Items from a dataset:

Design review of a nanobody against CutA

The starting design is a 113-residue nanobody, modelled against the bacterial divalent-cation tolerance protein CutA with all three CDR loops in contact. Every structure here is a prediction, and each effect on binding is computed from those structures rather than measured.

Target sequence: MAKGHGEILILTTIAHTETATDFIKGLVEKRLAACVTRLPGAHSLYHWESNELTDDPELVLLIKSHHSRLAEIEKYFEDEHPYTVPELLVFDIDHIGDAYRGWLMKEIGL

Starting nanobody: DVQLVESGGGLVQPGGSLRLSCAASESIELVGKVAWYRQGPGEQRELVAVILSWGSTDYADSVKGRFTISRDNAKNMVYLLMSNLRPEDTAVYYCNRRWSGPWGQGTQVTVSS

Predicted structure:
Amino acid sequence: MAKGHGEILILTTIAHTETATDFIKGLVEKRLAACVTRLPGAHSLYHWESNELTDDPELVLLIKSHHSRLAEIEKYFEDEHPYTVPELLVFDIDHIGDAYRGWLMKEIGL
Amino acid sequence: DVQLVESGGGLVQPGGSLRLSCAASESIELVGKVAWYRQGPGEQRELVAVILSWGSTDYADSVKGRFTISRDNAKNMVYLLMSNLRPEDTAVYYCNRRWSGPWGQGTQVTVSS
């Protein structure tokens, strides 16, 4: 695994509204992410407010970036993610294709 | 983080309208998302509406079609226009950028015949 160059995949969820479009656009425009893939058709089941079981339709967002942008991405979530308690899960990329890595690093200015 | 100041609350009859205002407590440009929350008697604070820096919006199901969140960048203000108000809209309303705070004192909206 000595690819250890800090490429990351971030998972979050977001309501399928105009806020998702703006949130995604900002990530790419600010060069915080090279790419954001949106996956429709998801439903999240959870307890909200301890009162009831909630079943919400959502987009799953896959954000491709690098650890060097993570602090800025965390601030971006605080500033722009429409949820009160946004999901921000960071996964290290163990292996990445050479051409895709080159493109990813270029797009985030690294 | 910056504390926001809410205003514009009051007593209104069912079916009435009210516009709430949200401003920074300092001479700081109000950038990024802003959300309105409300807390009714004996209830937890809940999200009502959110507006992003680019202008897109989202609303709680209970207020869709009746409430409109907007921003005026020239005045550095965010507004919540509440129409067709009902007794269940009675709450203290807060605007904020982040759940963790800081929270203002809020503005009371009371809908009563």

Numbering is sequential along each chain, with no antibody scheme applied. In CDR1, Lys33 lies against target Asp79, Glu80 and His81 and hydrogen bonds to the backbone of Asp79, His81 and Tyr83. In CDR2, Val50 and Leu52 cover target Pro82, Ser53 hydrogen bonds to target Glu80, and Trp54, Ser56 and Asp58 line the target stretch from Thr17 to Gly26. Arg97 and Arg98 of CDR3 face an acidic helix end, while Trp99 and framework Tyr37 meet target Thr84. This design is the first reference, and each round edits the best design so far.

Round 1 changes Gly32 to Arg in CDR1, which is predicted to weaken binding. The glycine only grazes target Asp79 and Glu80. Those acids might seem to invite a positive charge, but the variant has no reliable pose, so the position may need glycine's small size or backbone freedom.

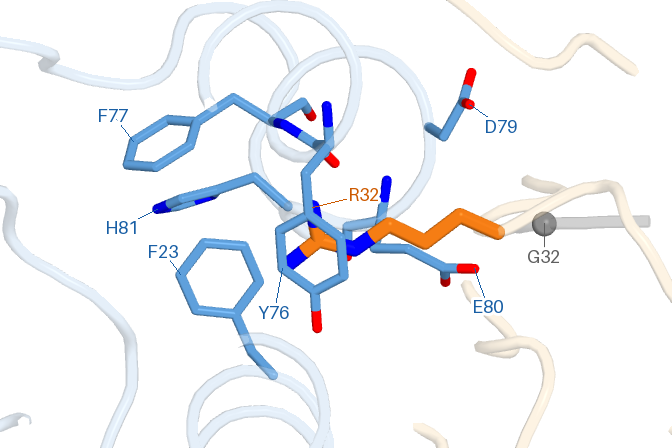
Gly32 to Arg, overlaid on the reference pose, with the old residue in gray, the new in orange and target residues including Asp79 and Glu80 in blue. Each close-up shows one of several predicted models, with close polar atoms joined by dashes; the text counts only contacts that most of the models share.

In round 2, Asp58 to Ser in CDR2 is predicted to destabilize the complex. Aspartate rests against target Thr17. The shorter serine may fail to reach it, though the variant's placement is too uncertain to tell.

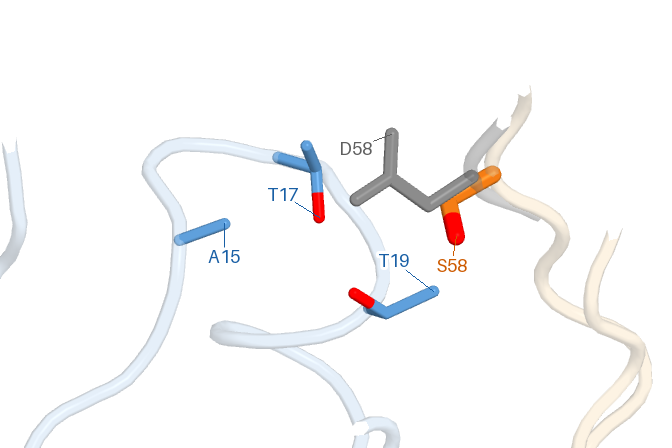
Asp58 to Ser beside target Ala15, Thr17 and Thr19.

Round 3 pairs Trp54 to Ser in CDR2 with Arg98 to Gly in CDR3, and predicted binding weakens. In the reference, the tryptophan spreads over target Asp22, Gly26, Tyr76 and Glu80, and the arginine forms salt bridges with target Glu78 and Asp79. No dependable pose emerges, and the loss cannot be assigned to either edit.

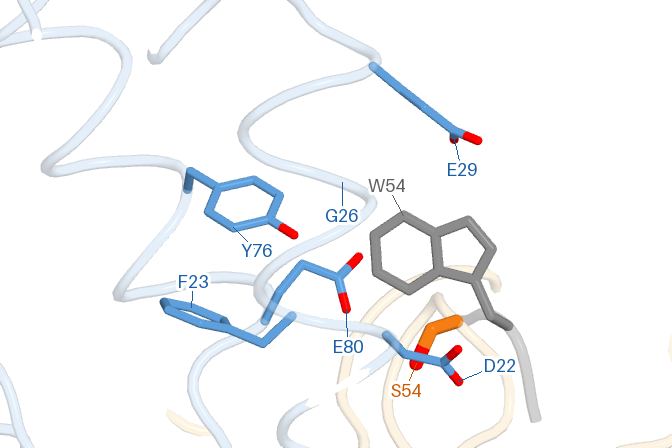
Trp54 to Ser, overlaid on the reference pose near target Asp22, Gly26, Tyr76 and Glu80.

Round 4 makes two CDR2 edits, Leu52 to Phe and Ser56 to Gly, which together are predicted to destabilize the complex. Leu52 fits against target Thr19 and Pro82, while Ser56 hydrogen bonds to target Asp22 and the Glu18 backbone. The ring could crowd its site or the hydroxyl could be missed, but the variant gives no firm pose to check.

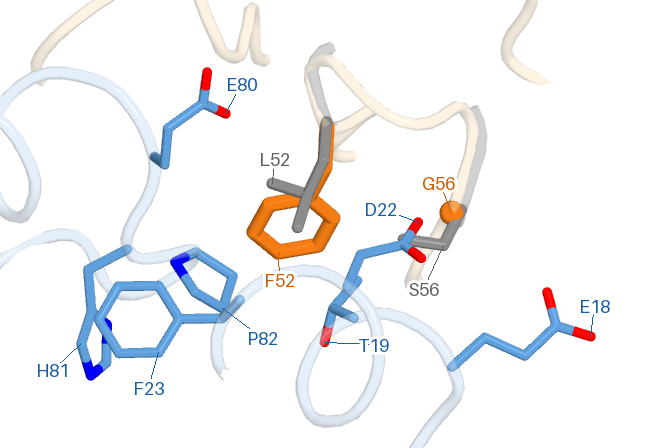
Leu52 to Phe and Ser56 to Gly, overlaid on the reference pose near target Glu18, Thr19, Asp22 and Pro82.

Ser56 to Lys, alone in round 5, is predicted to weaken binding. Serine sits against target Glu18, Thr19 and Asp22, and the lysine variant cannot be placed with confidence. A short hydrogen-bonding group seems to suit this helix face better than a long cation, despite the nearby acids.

**ACTIVITY:** Drop the pictures and set down the data above exactly.

**TASK SOLUTION:**
Design review of a nanobody against CutA

The starting design is a 113-residue nanobody, modelled against the bacterial divalent-cation tolerance protein CutA with all three CDR loops in contact. Every structure here is a prediction, and each effect on binding is computed from those structures rather than measured.

Target sequence: MAKGHGEILILTTIAHTETATDFIKGLVEKRLAACVTRLPGAHSLYHWESNELTDDPELVLLIKSHHSRLAEIEKYFEDEHPYTVPELLVFDIDHIGDAYRGWLMKEIGL

Starting nanobody: DVQLVESGGGLVQPGGSLRLSCAASESIELVGKVAWYRQGPGEQRELVAVILSWGSTDYADSVKGRFTISRDNAKNMVYLLMSNLRPEDTAVYYCNRRWSGPWGQGTQVTVSS

Predicted structure:
Amino acid sequence: MAKGHGEILILTTIAHTETATDFIKGLVEKRLAACVTRLPGAHSLYHWESNELTDDPELVLLIKSHHSRLAEIEKYFEDEHPYTVPELLVFDIDHIGDAYRGWLMKEIGL
Amino acid sequence: DVQLVESGGGLVQPGGSLRLSCAASESIELVGKVAWYRQGPGEQRELVAVILSWGSTDYADSVKGRFTISRDNAKNMVYLLMSNLRPEDTAVYYCNRRWSGPWGQGTQVTVSS
């Protein structure tokens, strides 16, 4: 695994509204992410407010970036993610294709 | 983080309208998302509406079609226009950028015949 160059995949969820479009656009425009893939058709089941079981339709967002942008991405979530308690899960990329890595690093200015 | 100041609350009859205002407590440009929350008697604070820096919006199901969140960048203000108000809209309303705070004192909206 000595690819250890800090490429990351971030998972979050977001309501399928105009806020998702703006949130995604900002990530790419600010060069915080090279790419954001949106996956429709998801439903999240959870307890909200301890009162009831909630079943919400959502987009799953896959954000491709690098650890060097993570602090800025965390601030971006605080500033722009429409949820009160946004999901921000960071996964290290163990292996990445050479051409895709080159493109990813270029797009985030690294 | 910056504390926001809410205003514009009051007593209104069912079916009435009210516009709430949200401003920074300092001479700081109000950038990024802003959300309105409300807390009714004996209830937890809940999200009502959110507006992003680019202008897109989202609303709680209970207020869709009746409430409109907007921003005026020239005045550095965010507004919540509440129409067709009902007794269940009675709450203290807060605007904020982040759940963790800081929270203002809020503005009371009371809908009563």

Numbering is sequential along each chain, with no antibody scheme applied. In CDR1, Lys33 lies against target Asp79, Glu80 and His81 and hydrogen bonds to the backbone of Asp79, His81 and Tyr83. In CDR2, Val50 and Leu52 cover target Pro82, Ser53 hydrogen bonds to target Glu80, and Trp54, Ser56 and Asp58 line the target stretch from Thr17 to Gly26. Arg97 and Arg98 of CDR3 face an acidic helix end, while Trp99 and framework Tyr37 meet target Thr84. This design is the first reference, and each round edits the best design so far.

Round 1 changes Gly32 to Arg in CDR1, which is predicted to weaken binding. The glycine only grazes target Asp79 and Glu80. Those acids might seem to invite a positive charge, but the variant has no reliable pose, so the position may need glycine's small size or backbone freedom.

Gly32 to Arg, overlaid on the reference pose, with the old residue in gray, the new in orange and target residues including Asp79 and Glu80 in blue. Each close-up shows one of several predicted models, with close polar atoms joined by dashes; the text counts only contacts that most of the models share.

In round 2, Asp58 to Ser in CDR2 is predicted to destabilize the complex. Aspartate rests against target Thr17. The shorter serine may fail to reach it, though the variant's placement is too uncertain to tell.

Asp58 to Ser beside target Ala15, Thr17 and Thr19.

Round 3 pairs Trp54 to Ser in CDR2 with Arg98 to Gly in CDR3, and predicted binding weakens. In the reference, the tryptophan spreads over target Asp22, Gly26, Tyr76 and Glu80, and the arginine forms salt bridges with target Glu78 and Asp79. No dependable pose emerges, and the loss cannot be assigned to either edit.

Trp54 to Ser, overlaid on the reference pose near target Asp22, Gly26, Tyr76 and Glu80.

Round 4 makes two CDR2 edits, Leu52 to Phe and Ser56 to Gly, which together are predicted to destabilize the complex. Leu52 fits against target Thr19 and Pro82, while Ser56 hydrogen bonds to target Asp22 and the Glu18 backbone. The ring could crowd its site or the hydroxyl could be missed, but the variant gives no firm pose to check.

Leu52 to Phe and Ser56 to Gly, overlaid on the reference pose near target Glu18, Thr19, Asp22 and Pro82.

Ser56 to Lys, alone in round 5, is predicted to weaken binding. Serine sits against target Glu18, Thr19 and Asp22, and the lysine variant cannot be placed with confidence. A short hydrogen-bonding group seems to suit this helix face better than a long cation, despite the nearby acids.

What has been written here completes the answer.